Taiyang Zhang, Caleb S. Brooks
Nuclear Technology | Volume 209 | Number 10 | October 2023 | Pages 1414-1441
Research Article | doi.org/10.1080/00295450.2022.2151823
Articles are hosted by Taylor and Francis Online.
Natural circulation is employed in new designs of light water reactors to enhance passive safety by maintaining flow and heat removal without pumps. Under low-pressure and low-flow-rate conditions, natural circulation is susceptible to two-phase instabilities leading to undesirable flow oscillations and operational difficulties. Flashing instability is one of the most widely reported low-pressure natural circulation instabilities, related to saturated vaporization triggered by a hydrostatic pressure drop in an adiabatic riser above a heated section.
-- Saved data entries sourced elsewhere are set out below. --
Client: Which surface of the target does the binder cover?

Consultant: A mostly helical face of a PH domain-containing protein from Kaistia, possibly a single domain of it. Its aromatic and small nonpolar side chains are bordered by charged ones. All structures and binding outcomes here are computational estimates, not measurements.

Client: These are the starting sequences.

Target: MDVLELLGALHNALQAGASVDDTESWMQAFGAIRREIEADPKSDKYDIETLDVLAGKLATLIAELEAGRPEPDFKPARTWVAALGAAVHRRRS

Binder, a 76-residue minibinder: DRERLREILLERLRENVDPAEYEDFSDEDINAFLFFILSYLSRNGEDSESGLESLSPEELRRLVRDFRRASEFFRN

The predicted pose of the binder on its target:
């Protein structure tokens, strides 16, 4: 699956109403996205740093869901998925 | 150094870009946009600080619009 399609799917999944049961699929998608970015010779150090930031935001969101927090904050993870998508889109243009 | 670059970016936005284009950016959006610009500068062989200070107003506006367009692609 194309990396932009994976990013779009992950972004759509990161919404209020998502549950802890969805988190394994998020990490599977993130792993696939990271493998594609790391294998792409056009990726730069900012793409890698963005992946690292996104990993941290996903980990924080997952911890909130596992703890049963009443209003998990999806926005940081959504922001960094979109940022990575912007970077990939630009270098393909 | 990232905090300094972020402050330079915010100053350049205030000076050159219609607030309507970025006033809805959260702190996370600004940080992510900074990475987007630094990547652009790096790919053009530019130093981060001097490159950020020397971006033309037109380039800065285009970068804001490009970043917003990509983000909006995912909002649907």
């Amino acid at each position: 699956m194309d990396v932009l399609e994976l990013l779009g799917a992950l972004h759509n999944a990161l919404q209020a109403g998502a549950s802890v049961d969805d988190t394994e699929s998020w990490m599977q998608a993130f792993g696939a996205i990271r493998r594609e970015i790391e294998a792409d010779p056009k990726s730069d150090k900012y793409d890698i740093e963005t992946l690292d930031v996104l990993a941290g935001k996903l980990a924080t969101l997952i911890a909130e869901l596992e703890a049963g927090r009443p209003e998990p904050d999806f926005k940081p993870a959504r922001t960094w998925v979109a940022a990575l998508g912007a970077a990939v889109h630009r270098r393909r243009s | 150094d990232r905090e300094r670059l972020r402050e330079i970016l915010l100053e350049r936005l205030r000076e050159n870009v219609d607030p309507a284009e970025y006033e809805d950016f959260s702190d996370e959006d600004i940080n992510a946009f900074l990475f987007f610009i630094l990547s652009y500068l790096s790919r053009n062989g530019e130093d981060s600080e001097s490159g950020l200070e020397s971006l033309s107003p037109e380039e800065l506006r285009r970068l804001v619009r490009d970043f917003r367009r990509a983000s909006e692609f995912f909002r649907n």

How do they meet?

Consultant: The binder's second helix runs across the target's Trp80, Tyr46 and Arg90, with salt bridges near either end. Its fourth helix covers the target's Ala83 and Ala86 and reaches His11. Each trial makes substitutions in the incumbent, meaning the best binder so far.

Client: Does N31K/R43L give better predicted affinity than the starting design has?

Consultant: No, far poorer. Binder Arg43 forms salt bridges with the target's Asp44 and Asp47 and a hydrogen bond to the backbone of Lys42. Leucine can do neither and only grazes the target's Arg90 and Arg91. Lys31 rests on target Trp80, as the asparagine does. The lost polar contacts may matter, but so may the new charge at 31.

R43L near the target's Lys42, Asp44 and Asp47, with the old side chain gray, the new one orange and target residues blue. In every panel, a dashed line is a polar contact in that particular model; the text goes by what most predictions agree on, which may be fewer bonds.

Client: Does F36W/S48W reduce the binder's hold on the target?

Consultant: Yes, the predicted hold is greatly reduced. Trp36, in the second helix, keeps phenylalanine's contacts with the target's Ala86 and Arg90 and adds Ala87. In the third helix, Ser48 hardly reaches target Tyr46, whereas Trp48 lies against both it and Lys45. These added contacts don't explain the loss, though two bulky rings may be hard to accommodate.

While existing studies have reported flashing instability experiments, modeling, and simulations including successes in matching numerical results and experimental data, solid yet clear analytical explanations for many of its qualitative features are still rare. To enhance the physical understanding beyond stability boundary prediction, the current work develops, validates, and analyzes a linear stability model of flashing instability. This model adopts a one-dimensional Drift-Flux Model simplified by physical assumptions and approximations, and it includes optional component models to match an actual facility for validation. Stability tests are performed on a 5-m-tall natural circulation loop, providing comprehensive benchmark data covering stability boundaries, one-dimensional transient signals, and periodic mean waveforms from local measurements. Validation confirms acceptable predictions of steady states, stability boundaries, and oscillation periods. The tractable model formulation leads to a closed-form characteristic function facilitating analytical manipulations and physical interpretations, based on which dominant pressure drop responses to inlet flow rate are extracted. The major instability mechanism is identified as a strong response of the two-phase driving force to the inlet flow rate that is delayed by enthalpy transportation through a long single-phase distance and can become an overwhelmingly destabilizing positive feedback under low-frequency perturbations. Experimentally reported qualitative features, including stability changes, timescale relations, and oscillation patterns, are analytically predicted and physically explained with clarity. In general, this study enriches experimental resources of flashing instability with a comprehensive dataset and provides a simple yet realistic analytical basis for physically understanding flashing instability beyond predicting stability boundaries.